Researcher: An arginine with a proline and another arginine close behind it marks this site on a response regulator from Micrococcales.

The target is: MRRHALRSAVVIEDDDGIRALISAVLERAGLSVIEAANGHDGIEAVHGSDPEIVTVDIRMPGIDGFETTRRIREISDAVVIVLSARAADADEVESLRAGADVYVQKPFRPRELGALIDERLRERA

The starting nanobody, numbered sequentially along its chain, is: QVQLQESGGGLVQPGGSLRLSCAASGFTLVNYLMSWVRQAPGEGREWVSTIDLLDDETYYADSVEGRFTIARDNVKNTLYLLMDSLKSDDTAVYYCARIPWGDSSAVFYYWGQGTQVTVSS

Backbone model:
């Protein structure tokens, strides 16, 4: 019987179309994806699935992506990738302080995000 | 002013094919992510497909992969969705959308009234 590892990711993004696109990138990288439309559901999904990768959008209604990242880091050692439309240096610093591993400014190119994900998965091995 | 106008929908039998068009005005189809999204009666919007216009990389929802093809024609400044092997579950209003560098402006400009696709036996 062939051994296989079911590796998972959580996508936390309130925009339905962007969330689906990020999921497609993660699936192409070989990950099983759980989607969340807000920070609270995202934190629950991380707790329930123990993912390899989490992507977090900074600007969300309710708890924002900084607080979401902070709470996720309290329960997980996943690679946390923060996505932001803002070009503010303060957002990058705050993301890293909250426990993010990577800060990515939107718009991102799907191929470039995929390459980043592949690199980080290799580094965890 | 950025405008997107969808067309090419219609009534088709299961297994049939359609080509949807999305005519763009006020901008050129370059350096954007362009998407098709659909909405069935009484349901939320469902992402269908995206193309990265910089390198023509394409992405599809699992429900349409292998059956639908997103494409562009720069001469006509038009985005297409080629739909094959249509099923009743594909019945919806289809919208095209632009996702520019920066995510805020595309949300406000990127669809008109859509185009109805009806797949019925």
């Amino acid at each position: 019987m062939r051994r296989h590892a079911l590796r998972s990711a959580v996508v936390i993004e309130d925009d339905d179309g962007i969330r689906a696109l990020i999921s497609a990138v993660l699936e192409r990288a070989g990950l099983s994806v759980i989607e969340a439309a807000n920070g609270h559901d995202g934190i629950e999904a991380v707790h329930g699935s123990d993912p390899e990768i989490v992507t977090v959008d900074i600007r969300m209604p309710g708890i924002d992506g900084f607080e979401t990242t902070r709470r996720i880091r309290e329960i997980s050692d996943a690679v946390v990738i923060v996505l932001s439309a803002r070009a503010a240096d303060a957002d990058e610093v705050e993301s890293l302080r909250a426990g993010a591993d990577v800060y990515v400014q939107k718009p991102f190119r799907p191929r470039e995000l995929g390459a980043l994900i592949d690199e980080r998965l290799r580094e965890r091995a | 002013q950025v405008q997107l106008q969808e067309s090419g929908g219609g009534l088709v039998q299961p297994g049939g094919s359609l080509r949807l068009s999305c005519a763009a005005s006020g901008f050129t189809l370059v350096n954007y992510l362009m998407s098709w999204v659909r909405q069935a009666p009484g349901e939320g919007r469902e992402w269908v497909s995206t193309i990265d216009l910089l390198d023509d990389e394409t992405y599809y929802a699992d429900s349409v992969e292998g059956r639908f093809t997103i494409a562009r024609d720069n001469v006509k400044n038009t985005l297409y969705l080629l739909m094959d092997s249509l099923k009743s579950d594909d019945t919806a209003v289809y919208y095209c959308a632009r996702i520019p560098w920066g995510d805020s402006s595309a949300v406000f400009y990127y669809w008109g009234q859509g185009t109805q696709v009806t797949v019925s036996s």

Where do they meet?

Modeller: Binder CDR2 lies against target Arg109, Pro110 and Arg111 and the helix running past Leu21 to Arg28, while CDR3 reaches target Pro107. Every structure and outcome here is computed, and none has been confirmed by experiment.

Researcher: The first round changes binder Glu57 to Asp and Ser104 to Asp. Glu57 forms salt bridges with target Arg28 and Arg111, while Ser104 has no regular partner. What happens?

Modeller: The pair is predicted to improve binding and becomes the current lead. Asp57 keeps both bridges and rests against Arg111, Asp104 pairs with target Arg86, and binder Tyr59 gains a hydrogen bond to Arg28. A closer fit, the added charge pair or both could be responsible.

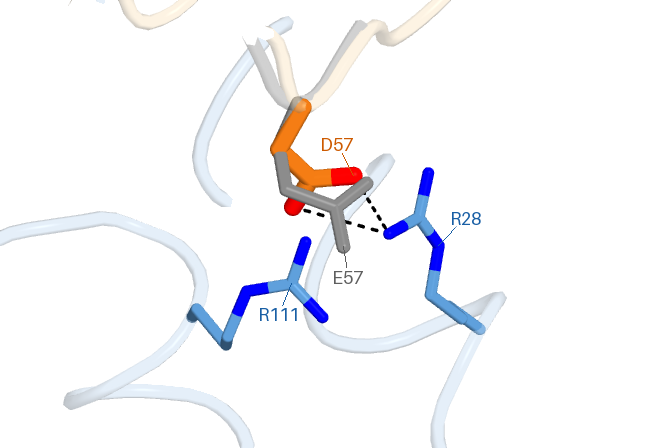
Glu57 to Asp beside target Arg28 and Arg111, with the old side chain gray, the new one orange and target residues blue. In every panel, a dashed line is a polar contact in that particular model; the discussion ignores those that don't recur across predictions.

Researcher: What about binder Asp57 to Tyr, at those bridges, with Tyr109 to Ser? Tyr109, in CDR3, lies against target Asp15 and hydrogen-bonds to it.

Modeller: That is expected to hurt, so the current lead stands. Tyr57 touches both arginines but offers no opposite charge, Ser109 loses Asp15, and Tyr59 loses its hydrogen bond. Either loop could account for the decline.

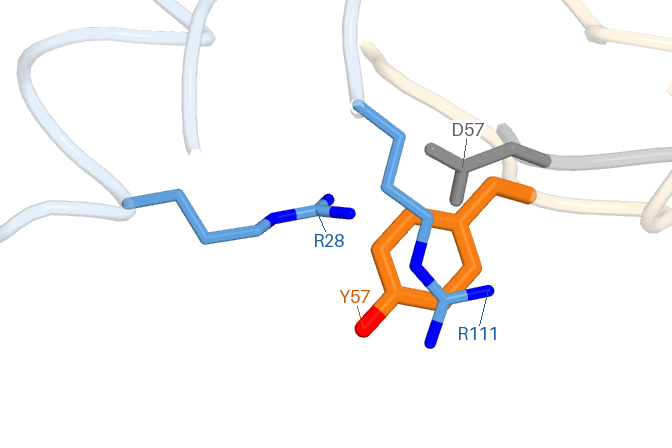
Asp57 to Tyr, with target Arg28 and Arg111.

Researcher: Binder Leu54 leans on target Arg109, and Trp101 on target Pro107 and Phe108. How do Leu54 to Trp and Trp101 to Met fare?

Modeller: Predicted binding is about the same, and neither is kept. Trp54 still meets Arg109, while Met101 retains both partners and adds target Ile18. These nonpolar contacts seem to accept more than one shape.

» THE TASK: Your reply must consist of one number, the count of lines in the entries that hold "while".

» RESPONSE BELOW: 3